### Problem to work on
Copy nothing but the lines below, from the one with "A54→L beside the" through the one with "D32→E with the", exactly as written; no pictures should appear.

### Provided data
Segment Open
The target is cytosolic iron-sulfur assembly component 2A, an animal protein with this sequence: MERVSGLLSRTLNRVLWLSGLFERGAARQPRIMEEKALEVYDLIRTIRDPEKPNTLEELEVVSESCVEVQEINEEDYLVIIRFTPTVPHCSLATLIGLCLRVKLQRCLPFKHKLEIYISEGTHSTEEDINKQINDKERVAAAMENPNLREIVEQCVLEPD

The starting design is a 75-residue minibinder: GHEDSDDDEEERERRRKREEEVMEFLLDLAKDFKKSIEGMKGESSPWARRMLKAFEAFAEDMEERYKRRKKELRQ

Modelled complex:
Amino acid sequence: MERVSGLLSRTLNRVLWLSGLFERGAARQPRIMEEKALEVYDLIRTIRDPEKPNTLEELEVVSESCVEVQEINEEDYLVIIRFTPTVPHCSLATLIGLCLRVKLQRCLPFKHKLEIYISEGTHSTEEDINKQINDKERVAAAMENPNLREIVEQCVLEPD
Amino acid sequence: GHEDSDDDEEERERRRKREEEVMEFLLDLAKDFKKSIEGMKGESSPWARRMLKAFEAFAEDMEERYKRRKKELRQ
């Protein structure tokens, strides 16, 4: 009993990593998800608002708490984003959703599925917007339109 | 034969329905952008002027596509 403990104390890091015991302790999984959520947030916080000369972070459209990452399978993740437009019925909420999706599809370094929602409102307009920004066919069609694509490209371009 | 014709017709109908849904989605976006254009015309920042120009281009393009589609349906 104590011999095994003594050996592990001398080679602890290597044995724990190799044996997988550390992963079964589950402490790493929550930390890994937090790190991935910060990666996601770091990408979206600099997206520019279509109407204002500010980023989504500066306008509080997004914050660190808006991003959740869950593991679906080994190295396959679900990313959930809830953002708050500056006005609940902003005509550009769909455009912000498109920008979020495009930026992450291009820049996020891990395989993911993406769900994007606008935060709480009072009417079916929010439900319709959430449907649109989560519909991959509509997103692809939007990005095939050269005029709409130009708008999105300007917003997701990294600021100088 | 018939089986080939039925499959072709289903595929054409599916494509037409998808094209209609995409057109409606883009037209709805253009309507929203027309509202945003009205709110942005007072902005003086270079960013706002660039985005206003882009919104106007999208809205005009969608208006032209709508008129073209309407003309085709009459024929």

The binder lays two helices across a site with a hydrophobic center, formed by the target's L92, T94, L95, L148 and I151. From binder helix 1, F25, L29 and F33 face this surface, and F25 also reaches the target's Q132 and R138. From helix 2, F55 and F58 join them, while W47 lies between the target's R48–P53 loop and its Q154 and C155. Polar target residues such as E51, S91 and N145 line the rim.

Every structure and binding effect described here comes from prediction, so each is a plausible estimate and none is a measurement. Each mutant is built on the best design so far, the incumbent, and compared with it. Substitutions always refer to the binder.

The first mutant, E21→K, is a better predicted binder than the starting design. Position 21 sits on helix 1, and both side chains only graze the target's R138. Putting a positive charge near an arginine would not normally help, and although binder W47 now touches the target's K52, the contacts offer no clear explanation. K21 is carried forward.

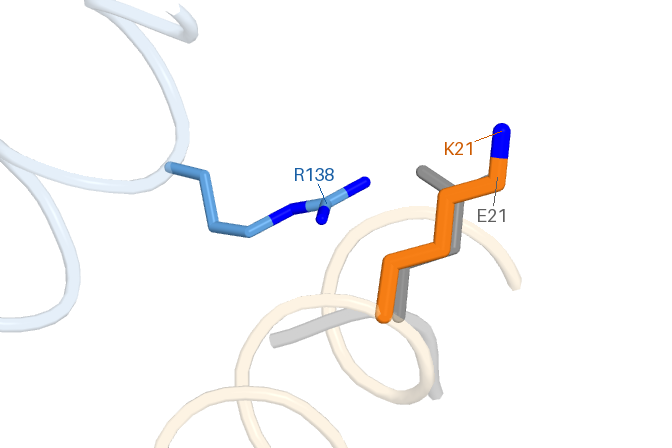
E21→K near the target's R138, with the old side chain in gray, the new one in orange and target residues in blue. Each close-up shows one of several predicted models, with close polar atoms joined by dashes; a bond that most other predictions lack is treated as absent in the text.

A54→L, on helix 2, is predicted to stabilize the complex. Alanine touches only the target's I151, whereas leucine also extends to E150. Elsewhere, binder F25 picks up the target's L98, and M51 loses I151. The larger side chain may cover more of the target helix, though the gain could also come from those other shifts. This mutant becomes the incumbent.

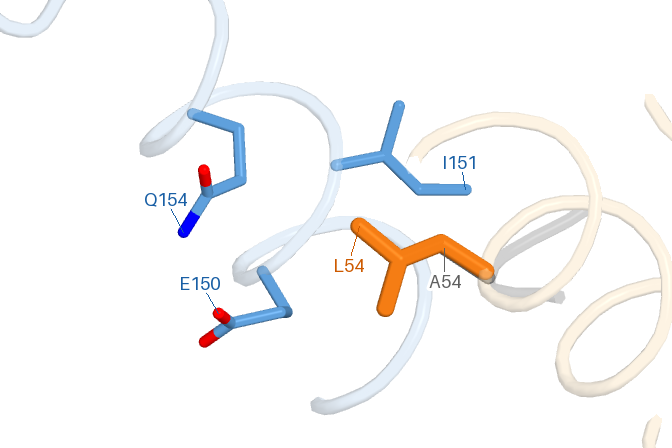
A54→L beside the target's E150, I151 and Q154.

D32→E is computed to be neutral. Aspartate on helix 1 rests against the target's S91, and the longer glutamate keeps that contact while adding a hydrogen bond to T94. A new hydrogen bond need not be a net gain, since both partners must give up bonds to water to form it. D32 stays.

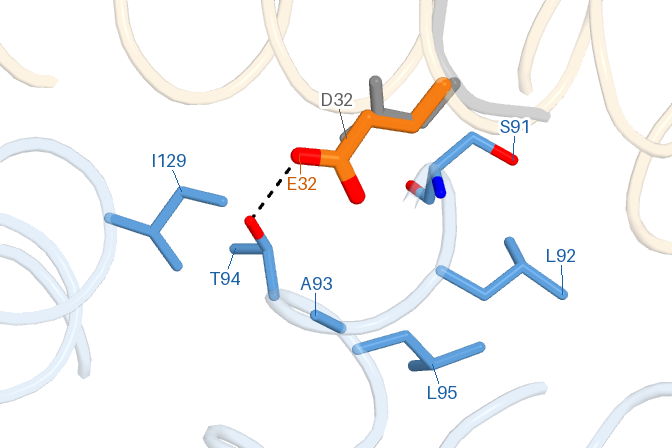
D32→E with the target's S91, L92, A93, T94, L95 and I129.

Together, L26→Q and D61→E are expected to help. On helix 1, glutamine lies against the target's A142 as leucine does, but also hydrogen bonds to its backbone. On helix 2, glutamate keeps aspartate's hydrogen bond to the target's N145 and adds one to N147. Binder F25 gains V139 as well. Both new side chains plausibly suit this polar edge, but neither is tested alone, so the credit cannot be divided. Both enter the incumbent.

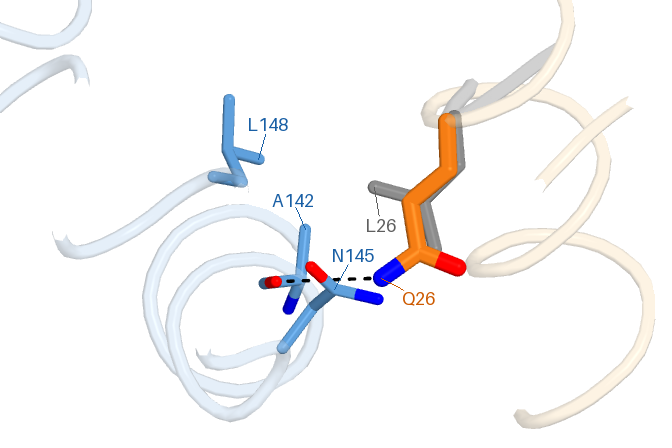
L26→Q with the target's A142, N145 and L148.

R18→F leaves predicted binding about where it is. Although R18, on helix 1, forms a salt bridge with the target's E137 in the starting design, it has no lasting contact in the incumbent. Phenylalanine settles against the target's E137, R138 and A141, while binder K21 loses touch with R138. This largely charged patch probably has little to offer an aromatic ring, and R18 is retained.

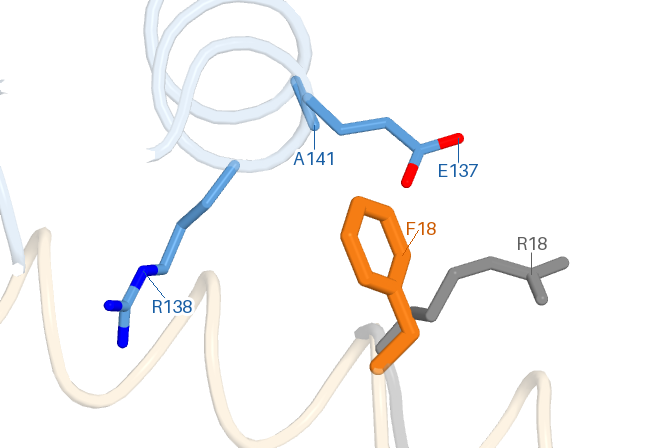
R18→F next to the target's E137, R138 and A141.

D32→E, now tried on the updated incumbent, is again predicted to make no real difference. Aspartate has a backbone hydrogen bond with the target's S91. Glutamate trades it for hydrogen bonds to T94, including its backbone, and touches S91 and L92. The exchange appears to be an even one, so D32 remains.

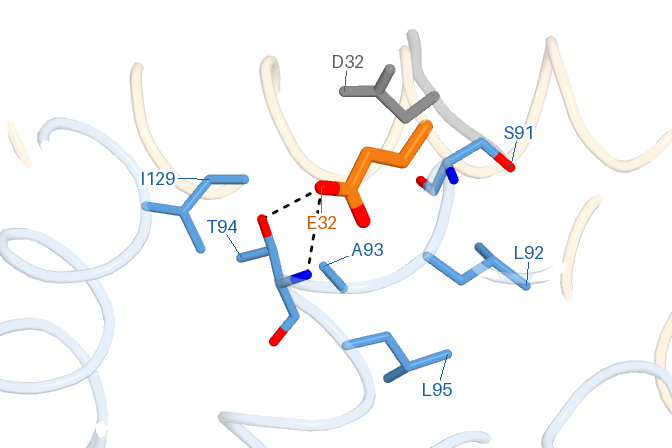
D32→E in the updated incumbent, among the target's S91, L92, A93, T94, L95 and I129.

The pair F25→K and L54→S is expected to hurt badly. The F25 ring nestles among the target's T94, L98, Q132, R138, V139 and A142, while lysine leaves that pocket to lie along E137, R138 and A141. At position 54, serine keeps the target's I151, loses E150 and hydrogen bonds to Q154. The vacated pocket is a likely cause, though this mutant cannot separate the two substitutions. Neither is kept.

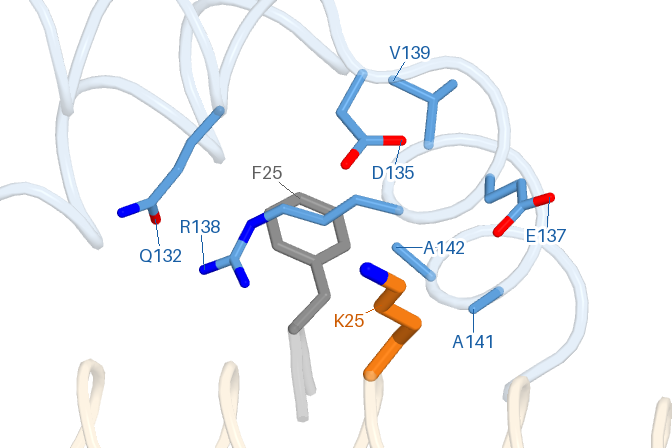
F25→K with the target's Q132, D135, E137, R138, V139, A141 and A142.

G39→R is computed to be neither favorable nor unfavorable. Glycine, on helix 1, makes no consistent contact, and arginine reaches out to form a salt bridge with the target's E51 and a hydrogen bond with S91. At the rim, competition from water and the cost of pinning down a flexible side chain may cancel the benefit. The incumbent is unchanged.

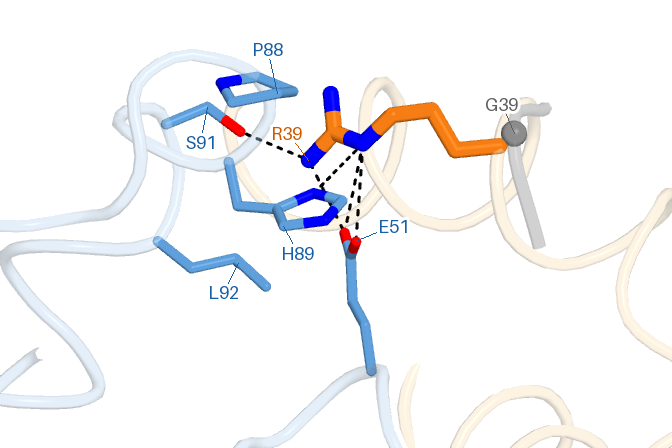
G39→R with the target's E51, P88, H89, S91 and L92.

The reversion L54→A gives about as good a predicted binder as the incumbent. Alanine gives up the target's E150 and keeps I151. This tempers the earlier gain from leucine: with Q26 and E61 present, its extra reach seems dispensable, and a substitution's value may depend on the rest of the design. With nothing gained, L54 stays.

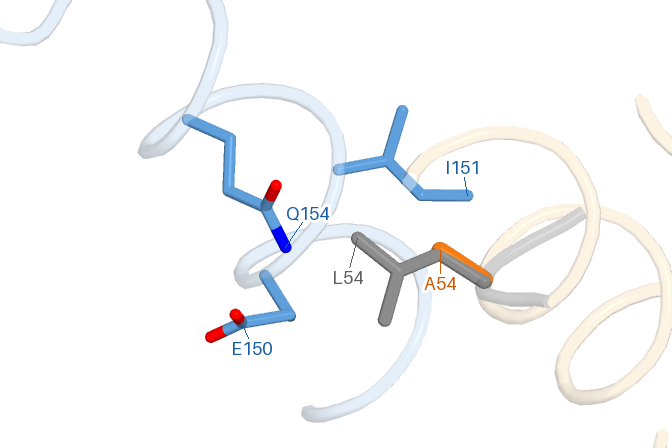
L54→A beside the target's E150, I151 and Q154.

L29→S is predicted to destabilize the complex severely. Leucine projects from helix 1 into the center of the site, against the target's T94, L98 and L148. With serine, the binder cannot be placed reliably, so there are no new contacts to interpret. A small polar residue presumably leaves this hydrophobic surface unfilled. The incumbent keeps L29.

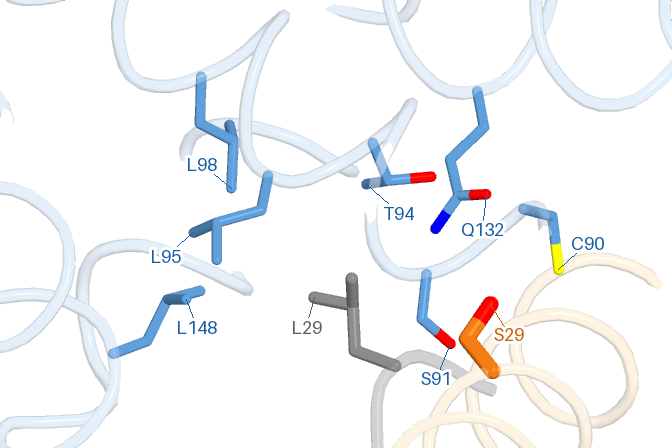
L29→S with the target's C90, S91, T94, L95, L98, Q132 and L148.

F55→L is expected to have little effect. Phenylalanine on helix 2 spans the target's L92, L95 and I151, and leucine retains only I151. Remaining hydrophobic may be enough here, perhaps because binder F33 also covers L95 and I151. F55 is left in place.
Segment Closed
### Task result
A54→L beside the target's E150, I151 and Q154.

D32→E is computed to be neutral. Aspartate on helix 1 rests against the target's S91, and the longer glutamate keeps that contact while adding a hydrogen bond to T94. A new hydrogen bond need not be a net gain, since both partners must give up bonds to water to form it. D32 stays.

D32→E with the target's S91, L92, A93, T94, L95 and I129.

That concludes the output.